6. En second lieu, il ne ressort ni des termes des décisions attaquées ni des pièces des dossiers que le préfet des Hautes-Pyrénées n'aurait pas procédé à un examen réel et sérieux de la situation des requérants. Par suite, les moyens tirés du défaut d'examen réel et sérieux de leur situation doivent être écartés.
En ce qui concerne les moyens communs aux décisions portant obligation de quitter le territoire français :
Quant à la méconnaissance du droit d'être entendu :
7. Les requérants soutiennent que leur droit d'être entendu a été méconnu et qu'ils n'ont pas été mis en mesure de présenter utilement leurs observations sur les décisions en litige. Toutefois, dans le cas prévu au 4° de l'article L. 611-1 du code de l'entrée et du séjour des étrangers et du droit d'asile, où la décision faisant obligation de quitter le territoire français est prise après que la reconnaissance de la qualité de réfugié ou le bénéfice de la protection subsidiaire a été définitivement refusé à l'étranger, l'obligation de quitter le territoire français découle nécessairement du défaut de reconnaissance de cette qualité ou de ce bénéfice. En outre, l'étranger qui présente une demande d'asile ne saurait ignorer qu'en cas de rejet de sa demande, il pourra, si la reconnaissance de la qualité de réfugié ou le bénéfice de la protection subsidiaire lui a été définitivement refusé, faire l'objet d'une mesure d'éloignement du territoire français. Il lui appartient, lors du dépôt de sa demande d'asile, lequel doit en principe faire l'objet d'une présentation personnelle du demandeur à la préfecture, d'apporter à l'administration toutes les précisions qu'il juge utiles, et notamment celles de nature à permettre à l'administration d'apprécier son droit au séjour au regard d'autres fondements que celui de l'asile. Enfin, les requérants n'établissent pas avoir sollicité, en vain, un entretien avec les services préfectoraux ou avoir été empêchés de faire valoir leurs observations. Dans ces conditions, les moyens tirés de la méconnaissance du droit d'être entendu doivent être écartés.

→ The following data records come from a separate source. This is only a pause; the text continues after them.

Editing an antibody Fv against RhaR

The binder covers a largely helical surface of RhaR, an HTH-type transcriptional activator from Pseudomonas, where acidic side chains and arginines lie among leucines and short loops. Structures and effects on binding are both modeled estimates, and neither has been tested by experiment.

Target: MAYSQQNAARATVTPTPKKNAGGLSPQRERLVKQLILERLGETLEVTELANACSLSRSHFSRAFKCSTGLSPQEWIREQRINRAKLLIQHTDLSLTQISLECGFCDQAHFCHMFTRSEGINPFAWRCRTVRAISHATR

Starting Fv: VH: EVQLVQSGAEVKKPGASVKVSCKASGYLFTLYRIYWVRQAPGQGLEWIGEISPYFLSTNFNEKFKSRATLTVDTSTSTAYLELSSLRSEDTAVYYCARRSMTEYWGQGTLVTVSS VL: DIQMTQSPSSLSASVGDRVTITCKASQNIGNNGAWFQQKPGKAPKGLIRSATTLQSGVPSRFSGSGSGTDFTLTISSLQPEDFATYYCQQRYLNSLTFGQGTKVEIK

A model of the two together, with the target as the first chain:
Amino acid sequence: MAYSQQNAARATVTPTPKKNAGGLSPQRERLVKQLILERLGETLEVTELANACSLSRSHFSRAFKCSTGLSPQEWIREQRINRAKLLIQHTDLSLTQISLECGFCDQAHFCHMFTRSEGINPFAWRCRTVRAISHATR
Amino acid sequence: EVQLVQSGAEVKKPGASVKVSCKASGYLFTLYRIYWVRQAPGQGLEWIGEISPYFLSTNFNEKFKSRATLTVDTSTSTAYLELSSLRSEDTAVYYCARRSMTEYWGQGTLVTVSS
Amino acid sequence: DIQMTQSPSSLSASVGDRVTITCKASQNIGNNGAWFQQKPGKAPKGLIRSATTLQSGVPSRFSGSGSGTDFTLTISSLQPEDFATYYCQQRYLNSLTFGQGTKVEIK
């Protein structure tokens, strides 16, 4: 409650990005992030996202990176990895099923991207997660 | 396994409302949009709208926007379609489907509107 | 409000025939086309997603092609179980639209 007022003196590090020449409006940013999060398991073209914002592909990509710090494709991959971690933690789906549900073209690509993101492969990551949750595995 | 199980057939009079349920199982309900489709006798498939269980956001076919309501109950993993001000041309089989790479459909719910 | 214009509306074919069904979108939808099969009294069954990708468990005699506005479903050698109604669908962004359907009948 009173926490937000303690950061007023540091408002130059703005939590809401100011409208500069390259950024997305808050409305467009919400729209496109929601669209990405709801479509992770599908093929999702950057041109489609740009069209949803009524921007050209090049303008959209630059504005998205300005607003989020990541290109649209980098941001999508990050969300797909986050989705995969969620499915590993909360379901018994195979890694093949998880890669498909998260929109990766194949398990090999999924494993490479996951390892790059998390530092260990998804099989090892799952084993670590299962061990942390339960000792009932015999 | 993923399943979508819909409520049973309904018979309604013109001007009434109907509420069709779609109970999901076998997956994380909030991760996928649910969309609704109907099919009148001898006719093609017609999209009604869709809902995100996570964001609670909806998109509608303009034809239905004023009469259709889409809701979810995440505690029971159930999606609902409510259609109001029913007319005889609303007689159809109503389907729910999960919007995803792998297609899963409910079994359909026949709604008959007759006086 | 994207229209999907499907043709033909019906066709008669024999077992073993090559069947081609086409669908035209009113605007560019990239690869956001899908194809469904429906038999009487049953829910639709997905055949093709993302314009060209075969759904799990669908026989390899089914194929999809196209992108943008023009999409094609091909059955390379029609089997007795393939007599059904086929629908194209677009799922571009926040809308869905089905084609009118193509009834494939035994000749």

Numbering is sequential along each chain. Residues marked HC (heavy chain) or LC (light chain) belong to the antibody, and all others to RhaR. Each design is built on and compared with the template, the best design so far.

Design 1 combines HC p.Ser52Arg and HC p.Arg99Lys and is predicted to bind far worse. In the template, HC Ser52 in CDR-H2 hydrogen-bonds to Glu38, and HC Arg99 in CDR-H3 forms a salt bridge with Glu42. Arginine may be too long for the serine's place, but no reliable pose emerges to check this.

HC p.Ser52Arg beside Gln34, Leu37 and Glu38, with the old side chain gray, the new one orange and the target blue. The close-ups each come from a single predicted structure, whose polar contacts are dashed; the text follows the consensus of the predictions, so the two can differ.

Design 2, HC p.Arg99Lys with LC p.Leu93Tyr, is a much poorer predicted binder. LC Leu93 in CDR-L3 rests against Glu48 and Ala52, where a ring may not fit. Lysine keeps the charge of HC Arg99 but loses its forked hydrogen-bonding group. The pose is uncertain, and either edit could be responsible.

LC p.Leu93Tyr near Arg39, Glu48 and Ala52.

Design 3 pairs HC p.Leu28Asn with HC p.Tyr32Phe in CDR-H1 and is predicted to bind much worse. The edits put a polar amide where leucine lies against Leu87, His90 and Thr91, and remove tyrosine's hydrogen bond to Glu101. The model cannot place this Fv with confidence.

Quant à la méconnaissance de l'article L.611-1 du code de l'entrée et du séjour des étrangers et du droit d'asile :
8. Aux termes de l'article L. 611-1 du code de l'entrée et du séjour des étrangers et du droit d'asile : " L'autorité administrative peut obliger un étranger à quitter le territoire français lorsqu'il se trouve dans les cas suivants : () 4° La reconnaissance de la qualité de réfugié ou le bénéfice de la protection subsidiaire a été définitivement refusé à l'étranger ou il ne bénéficie plus du droit de se maintenir sur le territoire français en application des articles L. 542-1 et L. 542-2, à moins qu'il ne soit titulaire de l'un des documents mentionnés au 3° ".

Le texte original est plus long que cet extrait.